### WHAT THE TASK ASKS
Where the string "minibinder" appears in a line of the material below, copy that line.

### EXERCISE DATA

━━━

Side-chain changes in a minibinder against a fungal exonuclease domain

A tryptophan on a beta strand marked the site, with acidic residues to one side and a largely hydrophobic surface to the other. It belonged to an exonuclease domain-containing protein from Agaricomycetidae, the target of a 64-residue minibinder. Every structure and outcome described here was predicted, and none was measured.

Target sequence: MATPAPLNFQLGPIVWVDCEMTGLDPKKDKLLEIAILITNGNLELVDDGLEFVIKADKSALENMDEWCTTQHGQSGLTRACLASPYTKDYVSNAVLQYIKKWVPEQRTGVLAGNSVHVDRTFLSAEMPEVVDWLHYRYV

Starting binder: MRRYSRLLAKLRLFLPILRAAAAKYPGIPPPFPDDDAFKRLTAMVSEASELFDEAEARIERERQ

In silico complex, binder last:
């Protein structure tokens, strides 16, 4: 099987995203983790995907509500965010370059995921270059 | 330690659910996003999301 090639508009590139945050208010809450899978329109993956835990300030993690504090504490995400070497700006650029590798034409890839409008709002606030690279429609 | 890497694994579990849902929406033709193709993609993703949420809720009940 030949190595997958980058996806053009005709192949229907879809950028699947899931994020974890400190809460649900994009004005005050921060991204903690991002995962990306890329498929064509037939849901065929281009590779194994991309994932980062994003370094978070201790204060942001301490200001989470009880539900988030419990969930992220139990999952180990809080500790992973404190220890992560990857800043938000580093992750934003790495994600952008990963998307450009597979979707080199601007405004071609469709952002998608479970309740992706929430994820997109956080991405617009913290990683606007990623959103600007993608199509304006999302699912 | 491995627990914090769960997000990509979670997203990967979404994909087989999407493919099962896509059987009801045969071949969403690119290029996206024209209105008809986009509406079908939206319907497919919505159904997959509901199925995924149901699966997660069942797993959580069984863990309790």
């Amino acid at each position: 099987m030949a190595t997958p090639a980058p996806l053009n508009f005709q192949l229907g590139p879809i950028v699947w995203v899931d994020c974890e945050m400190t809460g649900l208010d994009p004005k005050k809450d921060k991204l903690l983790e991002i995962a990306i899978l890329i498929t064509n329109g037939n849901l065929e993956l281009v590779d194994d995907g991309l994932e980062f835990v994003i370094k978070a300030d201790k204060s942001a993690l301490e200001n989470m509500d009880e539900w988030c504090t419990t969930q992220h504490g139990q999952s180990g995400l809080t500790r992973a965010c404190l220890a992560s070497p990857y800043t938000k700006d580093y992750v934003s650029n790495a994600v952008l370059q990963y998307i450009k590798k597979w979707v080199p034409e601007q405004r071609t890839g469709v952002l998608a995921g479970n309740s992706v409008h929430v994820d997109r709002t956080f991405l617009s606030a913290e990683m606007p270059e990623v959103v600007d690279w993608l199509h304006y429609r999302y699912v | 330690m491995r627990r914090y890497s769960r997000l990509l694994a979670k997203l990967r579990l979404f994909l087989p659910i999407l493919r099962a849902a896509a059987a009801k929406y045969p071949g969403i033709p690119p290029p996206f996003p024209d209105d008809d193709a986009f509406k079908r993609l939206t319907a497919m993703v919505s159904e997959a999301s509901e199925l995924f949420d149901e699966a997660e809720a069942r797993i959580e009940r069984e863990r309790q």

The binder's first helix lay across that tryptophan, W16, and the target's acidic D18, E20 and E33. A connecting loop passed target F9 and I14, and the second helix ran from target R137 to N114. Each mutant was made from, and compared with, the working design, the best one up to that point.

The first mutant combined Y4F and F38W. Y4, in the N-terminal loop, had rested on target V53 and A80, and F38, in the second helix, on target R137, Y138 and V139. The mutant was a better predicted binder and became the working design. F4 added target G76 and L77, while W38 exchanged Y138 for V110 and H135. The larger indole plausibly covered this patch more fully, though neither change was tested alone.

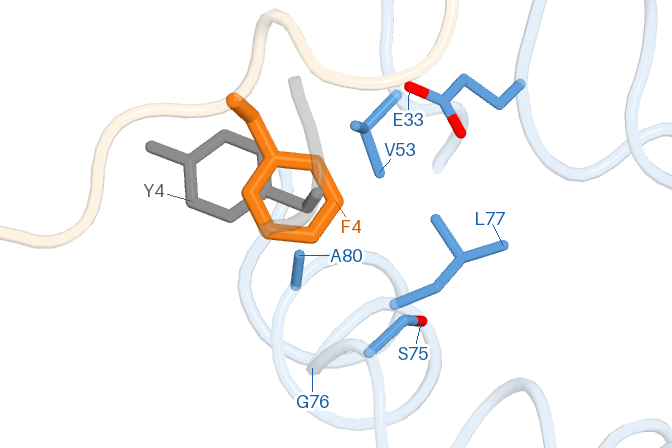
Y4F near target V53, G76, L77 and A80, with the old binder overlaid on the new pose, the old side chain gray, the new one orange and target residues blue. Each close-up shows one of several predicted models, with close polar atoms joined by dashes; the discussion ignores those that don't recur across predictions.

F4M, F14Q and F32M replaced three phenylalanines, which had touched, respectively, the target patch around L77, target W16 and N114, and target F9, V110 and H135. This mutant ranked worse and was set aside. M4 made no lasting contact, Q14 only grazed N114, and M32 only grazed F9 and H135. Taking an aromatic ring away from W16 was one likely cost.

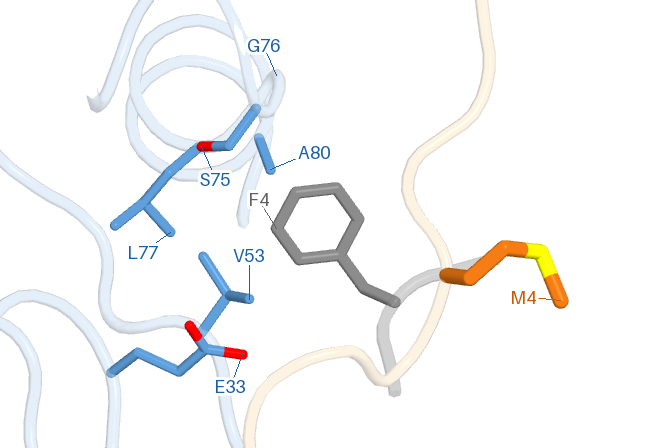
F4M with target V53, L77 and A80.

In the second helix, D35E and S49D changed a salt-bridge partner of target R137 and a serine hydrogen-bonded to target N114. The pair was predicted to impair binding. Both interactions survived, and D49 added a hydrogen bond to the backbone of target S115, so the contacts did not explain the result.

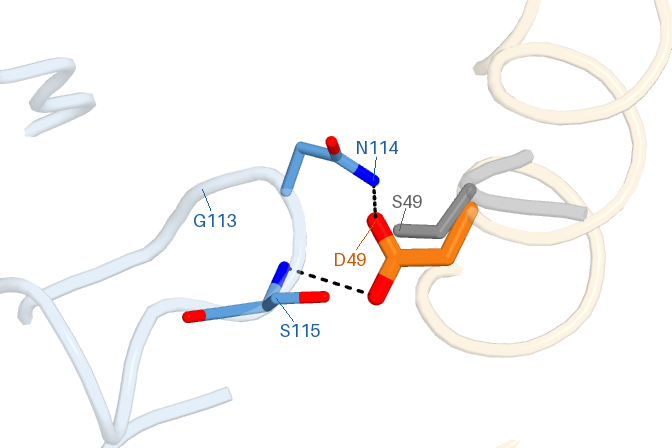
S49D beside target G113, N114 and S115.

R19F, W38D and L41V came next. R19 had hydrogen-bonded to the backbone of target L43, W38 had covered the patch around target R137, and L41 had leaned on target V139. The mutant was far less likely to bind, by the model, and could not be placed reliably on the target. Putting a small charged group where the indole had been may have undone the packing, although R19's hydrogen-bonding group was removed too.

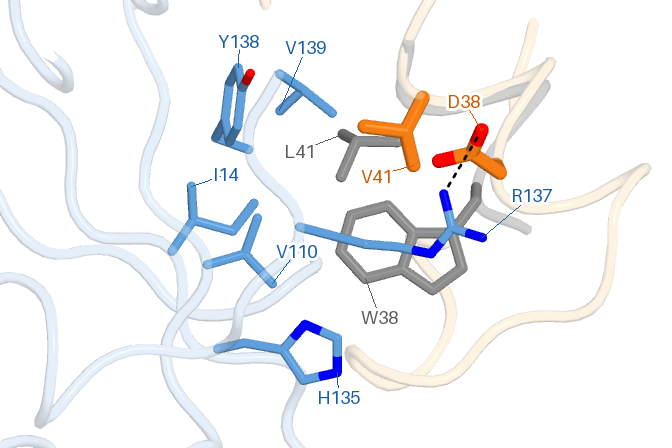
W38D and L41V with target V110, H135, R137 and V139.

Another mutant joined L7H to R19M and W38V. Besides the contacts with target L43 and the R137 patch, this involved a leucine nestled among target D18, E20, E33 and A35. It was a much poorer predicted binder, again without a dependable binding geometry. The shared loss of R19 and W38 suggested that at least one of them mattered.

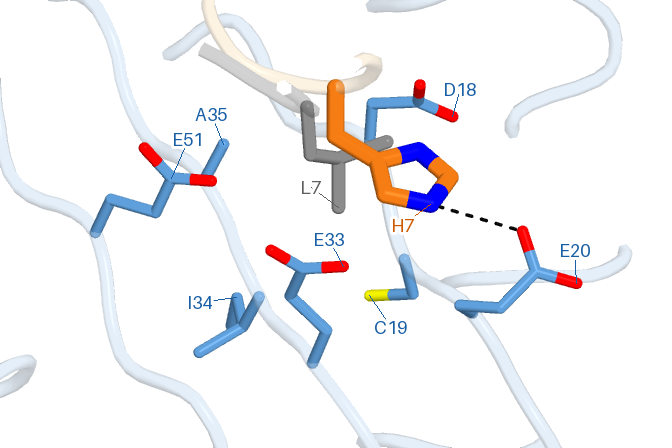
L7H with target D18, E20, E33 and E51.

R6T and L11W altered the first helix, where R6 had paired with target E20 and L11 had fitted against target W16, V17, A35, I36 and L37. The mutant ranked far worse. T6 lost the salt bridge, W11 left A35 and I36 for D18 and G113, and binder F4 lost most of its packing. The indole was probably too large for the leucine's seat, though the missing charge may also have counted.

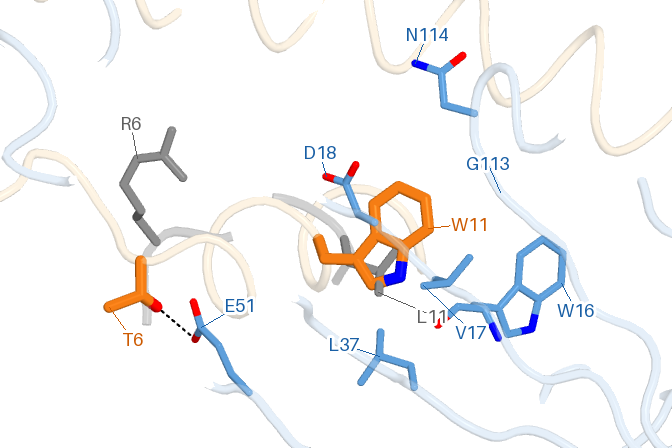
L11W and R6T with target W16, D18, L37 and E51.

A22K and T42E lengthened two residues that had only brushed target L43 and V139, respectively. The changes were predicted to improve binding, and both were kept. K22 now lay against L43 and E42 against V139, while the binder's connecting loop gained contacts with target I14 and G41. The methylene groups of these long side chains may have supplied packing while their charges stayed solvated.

━━━

### RESPONSE TO THIS EXERCISE
Side-chain changes in a minibinder against a fungal exonuclease domain
A tryptophan on a beta strand marked the site, with acidic residues to one side and a largely hydrophobic surface to the other. It belonged to an exonuclease domain-containing protein from Agaricomycetidae, the target of a 64-residue minibinder. Every structure and outcome described here was predicted, and none was measured.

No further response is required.